ASSIGNMENT: Within the entries below, please return exactly the lines from the one with "The first candidate, heavy" through the one with "Heavy Y53->S beside", leaving out any pictures.

Stored entries:
= = =
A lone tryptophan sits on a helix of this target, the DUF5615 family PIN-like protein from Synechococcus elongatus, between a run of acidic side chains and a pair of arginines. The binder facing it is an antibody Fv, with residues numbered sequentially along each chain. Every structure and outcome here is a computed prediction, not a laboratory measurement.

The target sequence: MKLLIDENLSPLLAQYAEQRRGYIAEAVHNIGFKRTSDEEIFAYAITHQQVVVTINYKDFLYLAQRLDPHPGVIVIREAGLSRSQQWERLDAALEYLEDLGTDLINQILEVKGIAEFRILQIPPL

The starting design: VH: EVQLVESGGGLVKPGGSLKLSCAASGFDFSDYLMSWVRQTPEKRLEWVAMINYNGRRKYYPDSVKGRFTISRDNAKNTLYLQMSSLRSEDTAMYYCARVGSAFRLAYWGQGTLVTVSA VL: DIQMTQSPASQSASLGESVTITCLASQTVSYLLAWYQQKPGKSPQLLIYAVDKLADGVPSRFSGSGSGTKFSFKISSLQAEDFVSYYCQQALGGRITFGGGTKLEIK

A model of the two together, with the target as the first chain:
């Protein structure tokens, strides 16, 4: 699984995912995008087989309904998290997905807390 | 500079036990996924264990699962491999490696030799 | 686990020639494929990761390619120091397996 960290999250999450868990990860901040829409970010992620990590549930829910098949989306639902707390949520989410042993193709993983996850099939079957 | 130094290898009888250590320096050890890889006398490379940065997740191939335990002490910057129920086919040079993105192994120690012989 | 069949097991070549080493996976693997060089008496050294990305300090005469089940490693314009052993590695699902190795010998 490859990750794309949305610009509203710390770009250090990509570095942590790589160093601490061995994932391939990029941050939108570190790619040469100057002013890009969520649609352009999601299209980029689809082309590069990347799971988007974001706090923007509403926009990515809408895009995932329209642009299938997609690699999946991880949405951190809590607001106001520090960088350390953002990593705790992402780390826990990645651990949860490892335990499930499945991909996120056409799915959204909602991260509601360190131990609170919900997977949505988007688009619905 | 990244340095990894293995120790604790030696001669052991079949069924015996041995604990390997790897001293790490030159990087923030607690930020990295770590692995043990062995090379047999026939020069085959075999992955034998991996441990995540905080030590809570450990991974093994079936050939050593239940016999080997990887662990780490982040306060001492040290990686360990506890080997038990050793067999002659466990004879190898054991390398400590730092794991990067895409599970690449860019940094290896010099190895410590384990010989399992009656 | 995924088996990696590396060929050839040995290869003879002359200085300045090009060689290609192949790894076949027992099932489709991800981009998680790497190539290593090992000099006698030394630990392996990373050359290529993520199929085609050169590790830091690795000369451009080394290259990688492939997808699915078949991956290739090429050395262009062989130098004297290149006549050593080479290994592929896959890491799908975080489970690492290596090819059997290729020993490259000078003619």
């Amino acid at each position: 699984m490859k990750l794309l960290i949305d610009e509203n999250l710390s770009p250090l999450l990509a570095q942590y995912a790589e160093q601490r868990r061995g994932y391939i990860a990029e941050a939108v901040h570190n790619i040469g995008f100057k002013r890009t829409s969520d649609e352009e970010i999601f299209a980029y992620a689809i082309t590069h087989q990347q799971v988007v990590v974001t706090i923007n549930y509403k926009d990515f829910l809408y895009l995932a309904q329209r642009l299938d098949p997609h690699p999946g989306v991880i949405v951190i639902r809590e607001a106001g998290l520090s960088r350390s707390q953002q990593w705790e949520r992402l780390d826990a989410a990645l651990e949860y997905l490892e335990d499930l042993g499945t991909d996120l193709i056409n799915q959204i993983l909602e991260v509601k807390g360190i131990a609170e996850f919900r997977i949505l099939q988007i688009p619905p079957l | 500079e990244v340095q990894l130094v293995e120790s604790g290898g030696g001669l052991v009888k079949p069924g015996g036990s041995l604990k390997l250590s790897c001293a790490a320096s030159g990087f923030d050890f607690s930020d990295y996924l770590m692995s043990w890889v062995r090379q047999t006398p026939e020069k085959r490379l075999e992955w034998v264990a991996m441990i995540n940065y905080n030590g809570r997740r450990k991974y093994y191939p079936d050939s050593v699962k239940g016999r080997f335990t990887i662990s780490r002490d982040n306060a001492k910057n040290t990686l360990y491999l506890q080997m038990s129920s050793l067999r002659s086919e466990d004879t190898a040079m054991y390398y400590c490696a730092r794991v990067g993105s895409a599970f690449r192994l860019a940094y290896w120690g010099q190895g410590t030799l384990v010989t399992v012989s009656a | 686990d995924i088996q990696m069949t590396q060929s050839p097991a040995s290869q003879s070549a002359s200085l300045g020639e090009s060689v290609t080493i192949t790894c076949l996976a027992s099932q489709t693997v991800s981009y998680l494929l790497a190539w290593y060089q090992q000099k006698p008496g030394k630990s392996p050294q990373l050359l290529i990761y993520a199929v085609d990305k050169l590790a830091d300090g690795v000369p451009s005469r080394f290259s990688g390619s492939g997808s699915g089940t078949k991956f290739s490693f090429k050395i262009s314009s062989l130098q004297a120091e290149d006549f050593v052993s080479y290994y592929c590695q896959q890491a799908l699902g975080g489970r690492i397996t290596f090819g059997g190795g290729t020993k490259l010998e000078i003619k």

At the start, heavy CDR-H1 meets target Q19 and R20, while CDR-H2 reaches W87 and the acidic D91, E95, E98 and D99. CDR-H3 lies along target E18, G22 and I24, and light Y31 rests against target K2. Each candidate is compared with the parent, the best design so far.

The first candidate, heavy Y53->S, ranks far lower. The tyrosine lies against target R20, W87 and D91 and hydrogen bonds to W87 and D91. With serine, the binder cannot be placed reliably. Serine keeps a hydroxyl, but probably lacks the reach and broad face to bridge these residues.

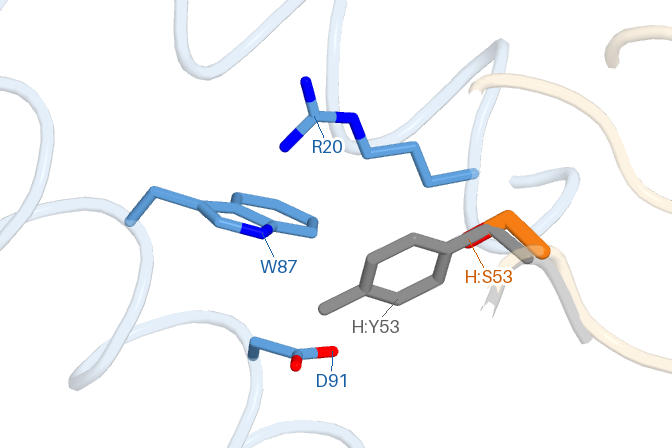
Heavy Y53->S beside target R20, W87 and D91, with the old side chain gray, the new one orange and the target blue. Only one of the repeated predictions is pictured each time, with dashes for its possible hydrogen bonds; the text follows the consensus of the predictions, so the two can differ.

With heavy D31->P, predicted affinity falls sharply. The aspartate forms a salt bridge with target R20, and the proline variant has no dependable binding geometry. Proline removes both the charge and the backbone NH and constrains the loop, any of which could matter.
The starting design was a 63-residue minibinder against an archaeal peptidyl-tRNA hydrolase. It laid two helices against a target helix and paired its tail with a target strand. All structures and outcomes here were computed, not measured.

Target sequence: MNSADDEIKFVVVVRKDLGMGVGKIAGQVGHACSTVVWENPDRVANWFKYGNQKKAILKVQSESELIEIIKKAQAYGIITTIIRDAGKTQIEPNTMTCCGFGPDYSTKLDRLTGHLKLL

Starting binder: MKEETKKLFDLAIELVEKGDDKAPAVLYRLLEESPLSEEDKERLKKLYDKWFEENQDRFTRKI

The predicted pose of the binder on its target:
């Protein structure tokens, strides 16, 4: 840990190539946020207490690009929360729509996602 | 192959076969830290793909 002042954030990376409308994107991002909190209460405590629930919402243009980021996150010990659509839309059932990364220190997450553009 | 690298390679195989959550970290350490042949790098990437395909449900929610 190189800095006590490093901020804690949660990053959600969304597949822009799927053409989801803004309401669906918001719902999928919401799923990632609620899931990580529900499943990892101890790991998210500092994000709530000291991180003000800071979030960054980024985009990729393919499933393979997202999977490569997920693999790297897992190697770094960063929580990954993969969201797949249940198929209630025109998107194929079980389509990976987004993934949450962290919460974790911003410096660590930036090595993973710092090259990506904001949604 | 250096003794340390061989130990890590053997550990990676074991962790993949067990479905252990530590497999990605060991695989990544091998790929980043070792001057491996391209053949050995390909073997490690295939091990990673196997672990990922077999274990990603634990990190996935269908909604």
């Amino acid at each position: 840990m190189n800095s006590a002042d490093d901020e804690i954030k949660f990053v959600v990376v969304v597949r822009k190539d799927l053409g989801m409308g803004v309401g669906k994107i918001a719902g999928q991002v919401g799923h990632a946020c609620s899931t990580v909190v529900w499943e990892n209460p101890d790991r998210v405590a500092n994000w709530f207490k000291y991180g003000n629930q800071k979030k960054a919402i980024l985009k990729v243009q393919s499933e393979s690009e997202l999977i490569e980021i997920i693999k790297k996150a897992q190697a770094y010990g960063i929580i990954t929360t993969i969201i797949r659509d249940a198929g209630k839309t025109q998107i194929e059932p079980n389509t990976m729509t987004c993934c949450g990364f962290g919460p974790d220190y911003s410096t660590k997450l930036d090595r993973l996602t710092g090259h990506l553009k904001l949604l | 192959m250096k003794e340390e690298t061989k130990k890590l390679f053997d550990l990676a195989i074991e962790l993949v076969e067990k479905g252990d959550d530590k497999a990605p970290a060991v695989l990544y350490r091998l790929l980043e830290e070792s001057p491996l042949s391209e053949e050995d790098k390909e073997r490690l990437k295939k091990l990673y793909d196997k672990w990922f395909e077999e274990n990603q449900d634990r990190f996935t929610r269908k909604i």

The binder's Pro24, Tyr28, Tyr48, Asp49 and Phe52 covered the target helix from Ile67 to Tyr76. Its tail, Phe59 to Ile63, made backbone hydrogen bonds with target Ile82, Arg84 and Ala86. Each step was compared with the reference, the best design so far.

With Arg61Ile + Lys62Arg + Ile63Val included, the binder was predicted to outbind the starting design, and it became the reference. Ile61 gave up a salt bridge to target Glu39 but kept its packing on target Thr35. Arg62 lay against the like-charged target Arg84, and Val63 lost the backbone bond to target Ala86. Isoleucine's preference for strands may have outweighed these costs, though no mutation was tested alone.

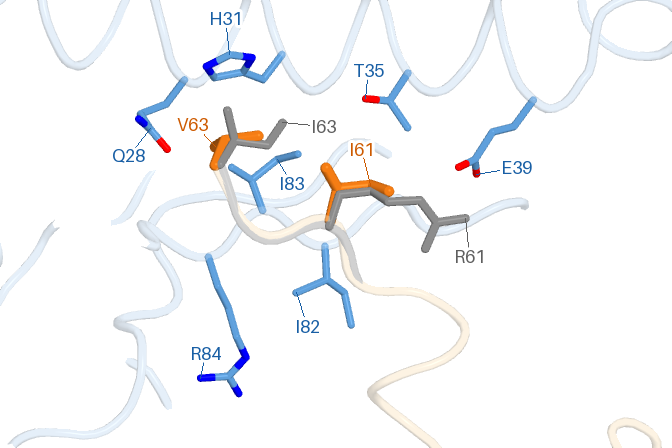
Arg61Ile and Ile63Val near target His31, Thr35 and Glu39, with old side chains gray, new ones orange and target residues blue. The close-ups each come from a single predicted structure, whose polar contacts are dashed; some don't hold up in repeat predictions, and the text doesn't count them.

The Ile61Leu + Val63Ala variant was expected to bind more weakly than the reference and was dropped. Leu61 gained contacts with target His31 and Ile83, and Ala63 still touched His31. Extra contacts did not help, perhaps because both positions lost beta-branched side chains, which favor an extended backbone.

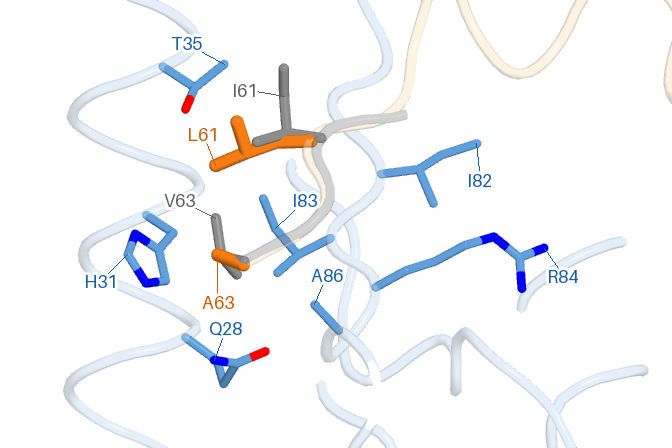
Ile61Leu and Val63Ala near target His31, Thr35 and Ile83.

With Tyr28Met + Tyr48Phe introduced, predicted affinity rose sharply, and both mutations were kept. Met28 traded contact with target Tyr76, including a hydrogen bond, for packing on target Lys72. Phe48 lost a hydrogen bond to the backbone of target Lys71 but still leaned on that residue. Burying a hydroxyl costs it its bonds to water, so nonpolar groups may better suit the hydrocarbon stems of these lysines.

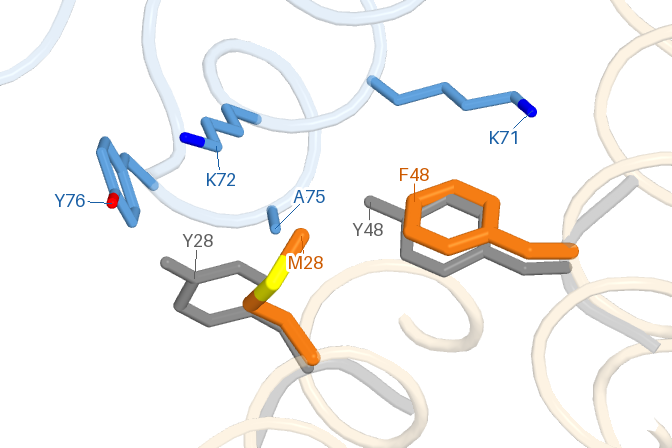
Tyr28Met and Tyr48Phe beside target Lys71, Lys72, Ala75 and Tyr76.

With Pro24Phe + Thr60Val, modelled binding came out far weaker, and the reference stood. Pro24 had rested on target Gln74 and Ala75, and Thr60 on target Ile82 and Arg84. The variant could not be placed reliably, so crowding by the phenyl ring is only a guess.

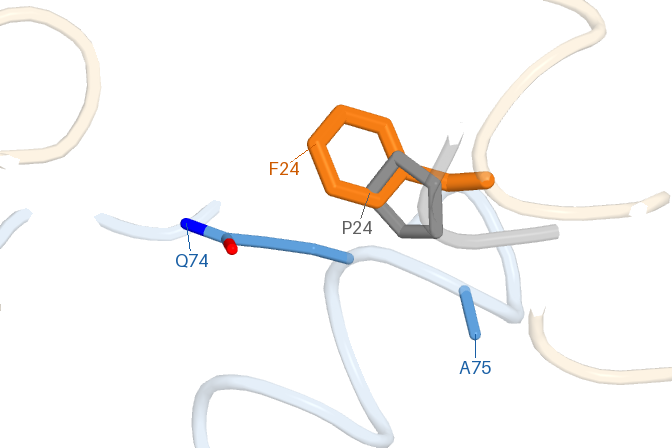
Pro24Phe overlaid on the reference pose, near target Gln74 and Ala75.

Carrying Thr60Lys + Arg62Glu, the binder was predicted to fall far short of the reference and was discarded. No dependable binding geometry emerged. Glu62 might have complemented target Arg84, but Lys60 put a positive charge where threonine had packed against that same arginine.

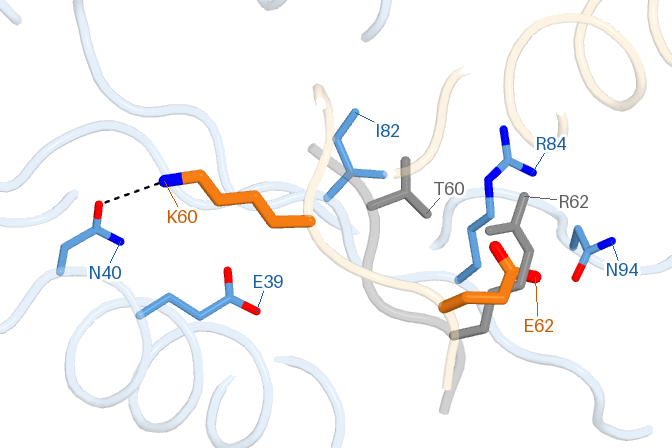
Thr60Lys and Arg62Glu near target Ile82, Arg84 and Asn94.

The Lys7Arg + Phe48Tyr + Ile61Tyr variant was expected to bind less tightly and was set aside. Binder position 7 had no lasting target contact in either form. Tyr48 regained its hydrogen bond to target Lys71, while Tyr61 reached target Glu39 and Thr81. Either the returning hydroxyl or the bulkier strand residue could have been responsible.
= = =
RESULT OF THE EXERCISE:
The first candidate, heavy Y53->S, ranks far lower. The tyrosine lies against target R20, W87 and D91 and hydrogen bonds to W87 and D91. With serine, the binder cannot be placed reliably. Serine keeps a hydroxyl, but probably lacks the reach and broad face to bridge these residues.

Heavy Y53->S beside target R20, W87 and D91, with the old side chain gray, the new one orange and the target blue. Only one of the repeated predictions is pictured each time, with dashes for its possible hydrogen bonds; the text follows the consensus of the predictions, so the two can differ.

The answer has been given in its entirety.